The Beecroft Pattern We Keep Seeing
Much of the housing here sits inside the Beecroft-Cheltenham Heritage Conservation Area, so renovation tends to work around original fabric rather than through it. Wiring gets extended room by room across the decades instead of being redesigned as a whole.
The result is original lighting loops carrying more fittings and switching points than they were ever drawn for. That is precisely the environment where a connection starts working loose under repeated load.
We meet it far more in the older streets around the village than in the newer units by the station, simply because those circuits have had a century of additions.

Servicing Beecroft and Nearby Suburbs
A flicker paired with a warm switch belongs on our scorch marks and hot points guide instead. Where a circuit drops out entirely alongside the flutter, read up on a breaker that keeps tripping.
The same fault-finding covers Pennant Hills and Epping alongside Beecroft itself.

Call Now About Your Flickering Lights
New, worsening, or joined by warmth or odour: any one of those makes the flicker worth a phone call today. Ring (02) 9538 7444, describe what the lights are doing, and we will have it looked at properly.
Five minutes on the phone beats another month of wondering.
Common questions
Flickering Lights FAQs
The flicker questions we field most often, answered plainly.
How do you actually track down which light or connection is flickering?
We start at the switchboard and test the affected circuit under load, then work outward to the fitting, the switch and the wiring between them. Flickering can look identical whether the cause is at the globe or three rooms away, so testing beats guessing every time.
Is it more likely the light fitting or the wiring behind it?
A single fitting flickering on its own often points to the globe, driver or the fitting's own connection.
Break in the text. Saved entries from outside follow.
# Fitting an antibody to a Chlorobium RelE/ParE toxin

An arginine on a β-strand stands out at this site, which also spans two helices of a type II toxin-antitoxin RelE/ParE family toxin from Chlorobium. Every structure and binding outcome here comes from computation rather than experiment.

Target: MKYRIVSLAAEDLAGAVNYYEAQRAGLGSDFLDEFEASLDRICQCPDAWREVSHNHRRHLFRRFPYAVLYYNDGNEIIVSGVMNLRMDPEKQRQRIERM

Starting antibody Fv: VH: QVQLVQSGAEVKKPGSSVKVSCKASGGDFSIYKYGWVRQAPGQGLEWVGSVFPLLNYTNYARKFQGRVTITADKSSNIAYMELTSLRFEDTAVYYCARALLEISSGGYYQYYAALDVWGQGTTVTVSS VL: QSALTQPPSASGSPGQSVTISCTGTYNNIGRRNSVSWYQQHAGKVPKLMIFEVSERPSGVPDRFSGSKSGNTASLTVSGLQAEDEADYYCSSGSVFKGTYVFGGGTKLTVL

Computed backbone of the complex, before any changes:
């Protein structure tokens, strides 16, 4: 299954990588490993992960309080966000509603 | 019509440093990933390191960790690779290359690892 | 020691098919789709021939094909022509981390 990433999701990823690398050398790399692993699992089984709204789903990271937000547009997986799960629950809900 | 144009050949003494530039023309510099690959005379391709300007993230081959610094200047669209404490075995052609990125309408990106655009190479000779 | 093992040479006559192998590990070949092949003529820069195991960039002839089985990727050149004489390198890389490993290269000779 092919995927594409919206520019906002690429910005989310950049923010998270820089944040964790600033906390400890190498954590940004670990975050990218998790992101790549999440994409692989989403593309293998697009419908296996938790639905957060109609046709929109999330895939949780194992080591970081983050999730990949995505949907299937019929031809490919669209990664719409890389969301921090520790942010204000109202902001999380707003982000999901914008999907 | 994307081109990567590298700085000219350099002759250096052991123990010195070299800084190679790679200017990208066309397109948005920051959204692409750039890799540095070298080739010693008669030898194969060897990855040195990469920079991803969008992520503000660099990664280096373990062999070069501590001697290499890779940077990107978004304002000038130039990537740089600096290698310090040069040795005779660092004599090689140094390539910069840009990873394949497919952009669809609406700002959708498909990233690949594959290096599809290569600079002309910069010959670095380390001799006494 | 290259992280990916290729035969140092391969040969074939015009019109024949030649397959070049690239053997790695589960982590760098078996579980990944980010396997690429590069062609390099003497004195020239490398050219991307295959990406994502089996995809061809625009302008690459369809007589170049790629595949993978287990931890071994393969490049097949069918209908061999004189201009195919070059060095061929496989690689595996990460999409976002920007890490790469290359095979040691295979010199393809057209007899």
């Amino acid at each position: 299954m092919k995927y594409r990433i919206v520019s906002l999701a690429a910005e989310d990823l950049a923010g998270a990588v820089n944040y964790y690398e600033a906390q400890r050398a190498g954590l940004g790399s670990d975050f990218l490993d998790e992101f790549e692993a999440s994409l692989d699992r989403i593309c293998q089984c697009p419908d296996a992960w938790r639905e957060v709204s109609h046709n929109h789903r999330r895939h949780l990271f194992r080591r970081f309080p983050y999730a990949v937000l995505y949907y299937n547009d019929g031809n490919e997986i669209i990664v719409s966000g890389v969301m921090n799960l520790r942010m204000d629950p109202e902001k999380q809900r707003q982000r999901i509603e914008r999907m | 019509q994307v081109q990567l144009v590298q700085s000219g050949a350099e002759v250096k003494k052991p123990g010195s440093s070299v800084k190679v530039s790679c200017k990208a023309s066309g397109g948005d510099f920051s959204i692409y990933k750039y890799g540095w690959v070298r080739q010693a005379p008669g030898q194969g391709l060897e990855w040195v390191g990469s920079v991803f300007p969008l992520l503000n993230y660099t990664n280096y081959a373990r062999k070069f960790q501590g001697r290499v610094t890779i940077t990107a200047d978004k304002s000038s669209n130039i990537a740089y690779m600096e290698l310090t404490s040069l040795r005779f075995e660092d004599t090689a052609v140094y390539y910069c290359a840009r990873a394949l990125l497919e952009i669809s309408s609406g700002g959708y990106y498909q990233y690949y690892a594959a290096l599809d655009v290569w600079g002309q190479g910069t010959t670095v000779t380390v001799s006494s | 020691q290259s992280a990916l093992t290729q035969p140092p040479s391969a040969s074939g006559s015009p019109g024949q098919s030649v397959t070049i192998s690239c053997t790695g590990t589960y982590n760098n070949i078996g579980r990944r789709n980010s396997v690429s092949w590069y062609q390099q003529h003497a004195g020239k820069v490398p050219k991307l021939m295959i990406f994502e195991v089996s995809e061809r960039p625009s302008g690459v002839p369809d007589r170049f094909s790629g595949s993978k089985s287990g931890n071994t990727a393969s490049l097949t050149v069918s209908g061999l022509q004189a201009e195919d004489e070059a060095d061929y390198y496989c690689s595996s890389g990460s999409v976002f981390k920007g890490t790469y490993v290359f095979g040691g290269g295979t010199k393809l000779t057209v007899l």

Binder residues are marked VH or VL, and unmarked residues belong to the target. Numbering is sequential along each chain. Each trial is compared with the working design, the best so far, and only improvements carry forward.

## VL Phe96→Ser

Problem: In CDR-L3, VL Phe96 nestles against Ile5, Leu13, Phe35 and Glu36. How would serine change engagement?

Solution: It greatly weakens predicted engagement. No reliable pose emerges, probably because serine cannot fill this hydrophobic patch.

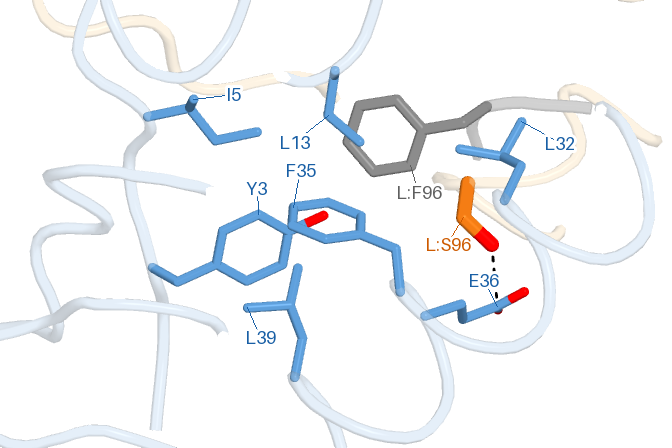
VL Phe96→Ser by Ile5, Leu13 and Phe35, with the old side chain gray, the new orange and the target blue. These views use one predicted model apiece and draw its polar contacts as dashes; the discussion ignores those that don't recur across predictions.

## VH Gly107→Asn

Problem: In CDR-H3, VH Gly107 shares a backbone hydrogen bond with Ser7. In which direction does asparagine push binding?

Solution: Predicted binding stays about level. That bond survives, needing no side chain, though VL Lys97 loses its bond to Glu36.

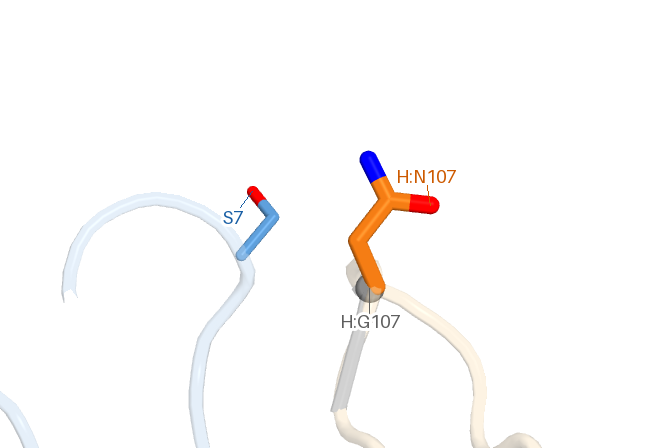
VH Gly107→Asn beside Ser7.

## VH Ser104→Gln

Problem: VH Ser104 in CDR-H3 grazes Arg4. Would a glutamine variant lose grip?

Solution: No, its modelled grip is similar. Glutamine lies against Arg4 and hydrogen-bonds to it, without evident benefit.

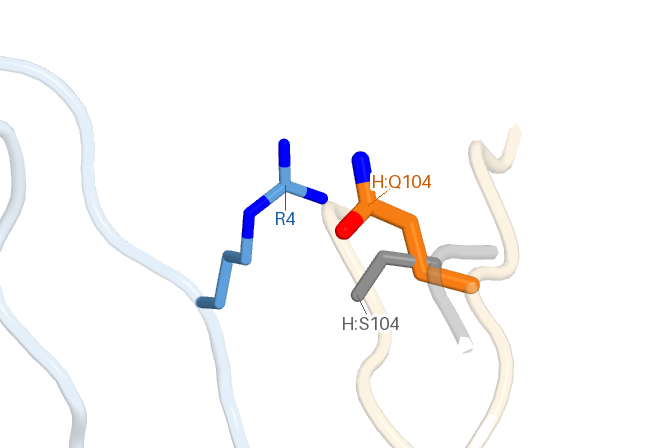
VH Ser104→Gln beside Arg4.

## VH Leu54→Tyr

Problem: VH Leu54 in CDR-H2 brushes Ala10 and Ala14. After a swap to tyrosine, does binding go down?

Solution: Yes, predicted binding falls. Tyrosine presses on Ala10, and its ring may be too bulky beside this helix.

Multiple lights flickering together, especially when an appliance kicks in, usually means the fault sits further back, at the switch, the circuit or the switchboard.
Do old fuses make flickering worse than a modern board would?
Yes, in a couple of ways. Ceramic fuses don't respond to the small current changes that trip a modern safety switch, and the board itself is often carrying decades of small additions, so a loose connection anywhere upstream can affect more lights than it would on a newer setup.
What does it cost to fix flickering lights?
It depends on where the fault turns out to be, a fitting swap is a smaller job than tracing a loose connection through the switchboard. We test first and give you a fixed written quote for the actual fix before any work starts.
How quickly can someone get out to a flickering lights job in Beecroft?
For anything that isn't a live emergency, we're often able to fit you in same or next day. If the flickering comes with a burning smell or visible arcing, tell us when you call and we'll treat it with more urgency.
Could unrepaired flickering affect an insurance claim later?
It can, which is why the safest move is having it looked at and, where the work counts as notifiable, certified. A known electrical fault left unaddressed is a much harder position to argue from than one that was properly diagnosed and fixed.